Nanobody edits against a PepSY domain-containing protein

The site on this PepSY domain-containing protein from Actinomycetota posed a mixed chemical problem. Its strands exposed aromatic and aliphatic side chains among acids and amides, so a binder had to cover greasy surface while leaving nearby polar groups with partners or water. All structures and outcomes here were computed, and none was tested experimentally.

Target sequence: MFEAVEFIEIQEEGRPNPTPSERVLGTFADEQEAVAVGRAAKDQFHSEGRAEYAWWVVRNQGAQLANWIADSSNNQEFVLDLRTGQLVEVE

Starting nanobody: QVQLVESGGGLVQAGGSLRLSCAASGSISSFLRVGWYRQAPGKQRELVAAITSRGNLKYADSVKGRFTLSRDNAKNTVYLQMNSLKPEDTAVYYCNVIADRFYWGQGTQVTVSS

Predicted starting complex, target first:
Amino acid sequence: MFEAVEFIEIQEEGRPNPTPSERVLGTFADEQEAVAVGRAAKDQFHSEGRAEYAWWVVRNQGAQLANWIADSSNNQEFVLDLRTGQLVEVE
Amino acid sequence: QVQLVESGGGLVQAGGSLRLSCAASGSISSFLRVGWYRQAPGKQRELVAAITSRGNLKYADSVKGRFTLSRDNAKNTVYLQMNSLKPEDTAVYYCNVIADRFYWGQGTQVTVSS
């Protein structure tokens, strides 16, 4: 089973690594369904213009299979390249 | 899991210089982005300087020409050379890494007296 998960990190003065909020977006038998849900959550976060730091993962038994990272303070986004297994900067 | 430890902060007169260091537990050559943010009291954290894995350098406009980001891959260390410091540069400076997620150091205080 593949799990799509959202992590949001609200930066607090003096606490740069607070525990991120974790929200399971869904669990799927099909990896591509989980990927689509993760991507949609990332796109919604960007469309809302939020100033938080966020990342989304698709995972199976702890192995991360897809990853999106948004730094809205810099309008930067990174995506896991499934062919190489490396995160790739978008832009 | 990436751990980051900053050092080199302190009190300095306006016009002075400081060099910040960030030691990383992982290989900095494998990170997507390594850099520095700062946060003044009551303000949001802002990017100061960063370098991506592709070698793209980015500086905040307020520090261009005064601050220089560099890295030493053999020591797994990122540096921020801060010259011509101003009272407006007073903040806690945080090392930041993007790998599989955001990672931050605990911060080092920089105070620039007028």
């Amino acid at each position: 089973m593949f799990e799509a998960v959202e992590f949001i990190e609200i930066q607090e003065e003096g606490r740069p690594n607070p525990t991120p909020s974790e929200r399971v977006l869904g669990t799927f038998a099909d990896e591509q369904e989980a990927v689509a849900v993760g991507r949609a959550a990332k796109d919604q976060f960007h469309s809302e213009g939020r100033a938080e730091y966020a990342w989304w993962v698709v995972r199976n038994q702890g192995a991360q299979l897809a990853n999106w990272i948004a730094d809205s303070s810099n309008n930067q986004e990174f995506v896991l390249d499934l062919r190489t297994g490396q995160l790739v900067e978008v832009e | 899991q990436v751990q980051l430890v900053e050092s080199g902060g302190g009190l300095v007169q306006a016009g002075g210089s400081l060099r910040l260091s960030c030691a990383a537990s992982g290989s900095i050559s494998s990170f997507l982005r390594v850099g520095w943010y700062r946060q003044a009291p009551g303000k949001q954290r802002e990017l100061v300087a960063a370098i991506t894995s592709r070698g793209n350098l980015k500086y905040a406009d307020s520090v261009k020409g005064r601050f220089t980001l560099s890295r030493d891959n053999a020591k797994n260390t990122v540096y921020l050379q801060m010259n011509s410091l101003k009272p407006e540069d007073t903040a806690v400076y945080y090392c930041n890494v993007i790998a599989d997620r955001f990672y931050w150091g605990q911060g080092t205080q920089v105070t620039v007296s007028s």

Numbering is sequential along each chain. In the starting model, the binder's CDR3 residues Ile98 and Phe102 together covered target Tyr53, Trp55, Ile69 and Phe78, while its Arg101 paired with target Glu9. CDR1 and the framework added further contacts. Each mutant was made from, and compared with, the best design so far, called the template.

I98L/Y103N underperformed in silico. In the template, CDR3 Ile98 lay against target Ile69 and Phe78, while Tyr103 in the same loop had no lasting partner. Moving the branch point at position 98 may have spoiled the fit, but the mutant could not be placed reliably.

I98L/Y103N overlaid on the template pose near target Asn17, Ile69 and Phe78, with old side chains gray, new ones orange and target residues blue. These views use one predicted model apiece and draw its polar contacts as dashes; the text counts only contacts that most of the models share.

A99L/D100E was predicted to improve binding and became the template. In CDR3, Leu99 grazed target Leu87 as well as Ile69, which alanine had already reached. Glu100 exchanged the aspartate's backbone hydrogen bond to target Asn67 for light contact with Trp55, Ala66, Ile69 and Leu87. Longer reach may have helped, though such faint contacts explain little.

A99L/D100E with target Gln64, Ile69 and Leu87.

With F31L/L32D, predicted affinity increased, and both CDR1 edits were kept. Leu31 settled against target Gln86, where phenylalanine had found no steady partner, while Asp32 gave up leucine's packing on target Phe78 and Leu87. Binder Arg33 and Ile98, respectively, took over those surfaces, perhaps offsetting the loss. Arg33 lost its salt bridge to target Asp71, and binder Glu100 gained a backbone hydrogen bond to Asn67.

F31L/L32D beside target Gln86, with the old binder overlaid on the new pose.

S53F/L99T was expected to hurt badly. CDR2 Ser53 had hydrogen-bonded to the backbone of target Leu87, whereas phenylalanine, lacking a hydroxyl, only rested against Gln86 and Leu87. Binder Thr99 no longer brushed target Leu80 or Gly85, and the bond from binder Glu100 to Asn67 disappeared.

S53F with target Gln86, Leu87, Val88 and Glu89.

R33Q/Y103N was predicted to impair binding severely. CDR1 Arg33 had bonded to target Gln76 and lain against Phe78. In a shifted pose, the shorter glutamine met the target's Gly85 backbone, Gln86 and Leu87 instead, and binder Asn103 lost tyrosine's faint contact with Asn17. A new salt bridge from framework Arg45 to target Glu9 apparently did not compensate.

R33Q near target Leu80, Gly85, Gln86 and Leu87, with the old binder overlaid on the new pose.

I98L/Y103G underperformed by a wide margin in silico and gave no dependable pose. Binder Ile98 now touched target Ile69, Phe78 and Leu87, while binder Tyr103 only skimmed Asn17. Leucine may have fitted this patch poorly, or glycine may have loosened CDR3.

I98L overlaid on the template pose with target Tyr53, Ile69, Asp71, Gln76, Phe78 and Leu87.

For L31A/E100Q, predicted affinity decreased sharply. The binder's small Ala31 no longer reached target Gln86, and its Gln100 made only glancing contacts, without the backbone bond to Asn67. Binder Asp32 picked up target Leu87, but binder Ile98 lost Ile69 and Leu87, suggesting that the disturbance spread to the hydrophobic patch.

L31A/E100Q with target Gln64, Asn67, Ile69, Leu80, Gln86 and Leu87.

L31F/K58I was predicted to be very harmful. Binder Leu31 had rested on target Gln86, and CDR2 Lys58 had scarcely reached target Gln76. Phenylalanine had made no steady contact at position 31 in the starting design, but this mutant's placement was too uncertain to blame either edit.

---

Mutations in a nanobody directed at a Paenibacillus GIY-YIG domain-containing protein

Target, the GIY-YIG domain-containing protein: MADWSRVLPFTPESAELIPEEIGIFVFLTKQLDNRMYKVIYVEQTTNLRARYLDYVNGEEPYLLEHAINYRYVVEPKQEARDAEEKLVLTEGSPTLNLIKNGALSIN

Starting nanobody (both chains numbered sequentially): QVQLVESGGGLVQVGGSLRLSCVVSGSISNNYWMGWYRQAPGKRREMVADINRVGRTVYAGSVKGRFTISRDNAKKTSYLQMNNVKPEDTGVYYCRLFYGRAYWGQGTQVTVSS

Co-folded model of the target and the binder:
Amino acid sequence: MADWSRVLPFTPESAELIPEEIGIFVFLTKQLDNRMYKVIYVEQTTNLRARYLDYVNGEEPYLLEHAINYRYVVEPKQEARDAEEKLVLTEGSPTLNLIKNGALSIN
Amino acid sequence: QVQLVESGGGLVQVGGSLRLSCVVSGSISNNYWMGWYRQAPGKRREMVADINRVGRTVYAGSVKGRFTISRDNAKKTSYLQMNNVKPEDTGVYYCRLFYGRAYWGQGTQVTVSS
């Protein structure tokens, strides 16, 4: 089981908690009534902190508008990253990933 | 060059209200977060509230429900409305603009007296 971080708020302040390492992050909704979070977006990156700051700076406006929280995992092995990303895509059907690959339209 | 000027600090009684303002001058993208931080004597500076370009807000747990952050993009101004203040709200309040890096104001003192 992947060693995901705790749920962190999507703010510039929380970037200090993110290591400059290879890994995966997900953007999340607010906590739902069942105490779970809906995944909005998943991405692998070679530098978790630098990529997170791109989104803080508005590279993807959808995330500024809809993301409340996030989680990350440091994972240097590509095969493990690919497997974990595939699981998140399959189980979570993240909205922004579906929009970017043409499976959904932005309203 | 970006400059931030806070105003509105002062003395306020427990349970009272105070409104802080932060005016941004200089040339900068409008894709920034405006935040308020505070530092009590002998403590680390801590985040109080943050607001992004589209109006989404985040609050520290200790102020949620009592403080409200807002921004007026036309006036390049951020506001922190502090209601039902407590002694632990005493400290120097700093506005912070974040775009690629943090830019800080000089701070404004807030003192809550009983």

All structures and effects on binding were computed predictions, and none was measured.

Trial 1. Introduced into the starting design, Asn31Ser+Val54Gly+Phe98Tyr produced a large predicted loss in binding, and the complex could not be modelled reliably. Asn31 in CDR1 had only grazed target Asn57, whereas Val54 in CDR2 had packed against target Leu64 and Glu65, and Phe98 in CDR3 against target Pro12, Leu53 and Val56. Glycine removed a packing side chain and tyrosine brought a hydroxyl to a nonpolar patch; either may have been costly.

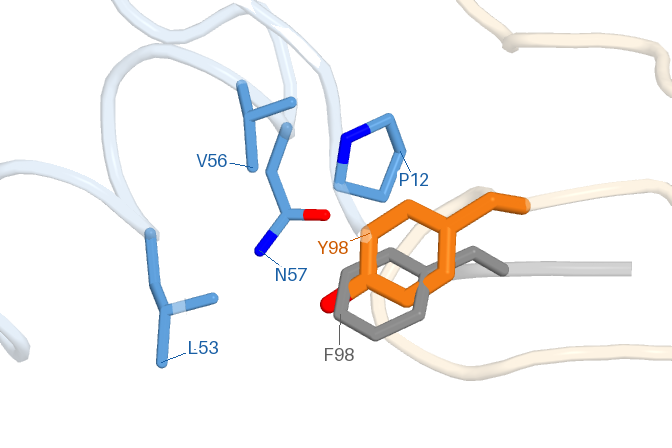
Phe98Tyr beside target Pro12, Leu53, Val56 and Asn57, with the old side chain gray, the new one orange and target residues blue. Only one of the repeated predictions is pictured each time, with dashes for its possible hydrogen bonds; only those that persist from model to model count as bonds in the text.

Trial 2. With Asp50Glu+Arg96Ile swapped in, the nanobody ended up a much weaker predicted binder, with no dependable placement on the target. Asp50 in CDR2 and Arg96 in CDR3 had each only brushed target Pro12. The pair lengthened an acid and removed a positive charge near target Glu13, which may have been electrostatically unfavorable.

*About this exercise:* Write out only the lines that run from the line containing "L31A/E100Q with target" through the line containing "L31F/K58I was predicted", both included, exactly as they appear above.

*Expected output:*
L31A/E100Q with target Gln64, Asn67, Ile69, Leu80, Gln86 and Leu87.

L31F/K58I was predicted to be very harmful. Binder Leu31 had rested on target Gln86, and CDR2 Lys58 had scarcely reached target Gln76. Phenylalanine had made no steady contact at position 31 in the starting design, but this mutant's placement was too uncertain to blame either edit.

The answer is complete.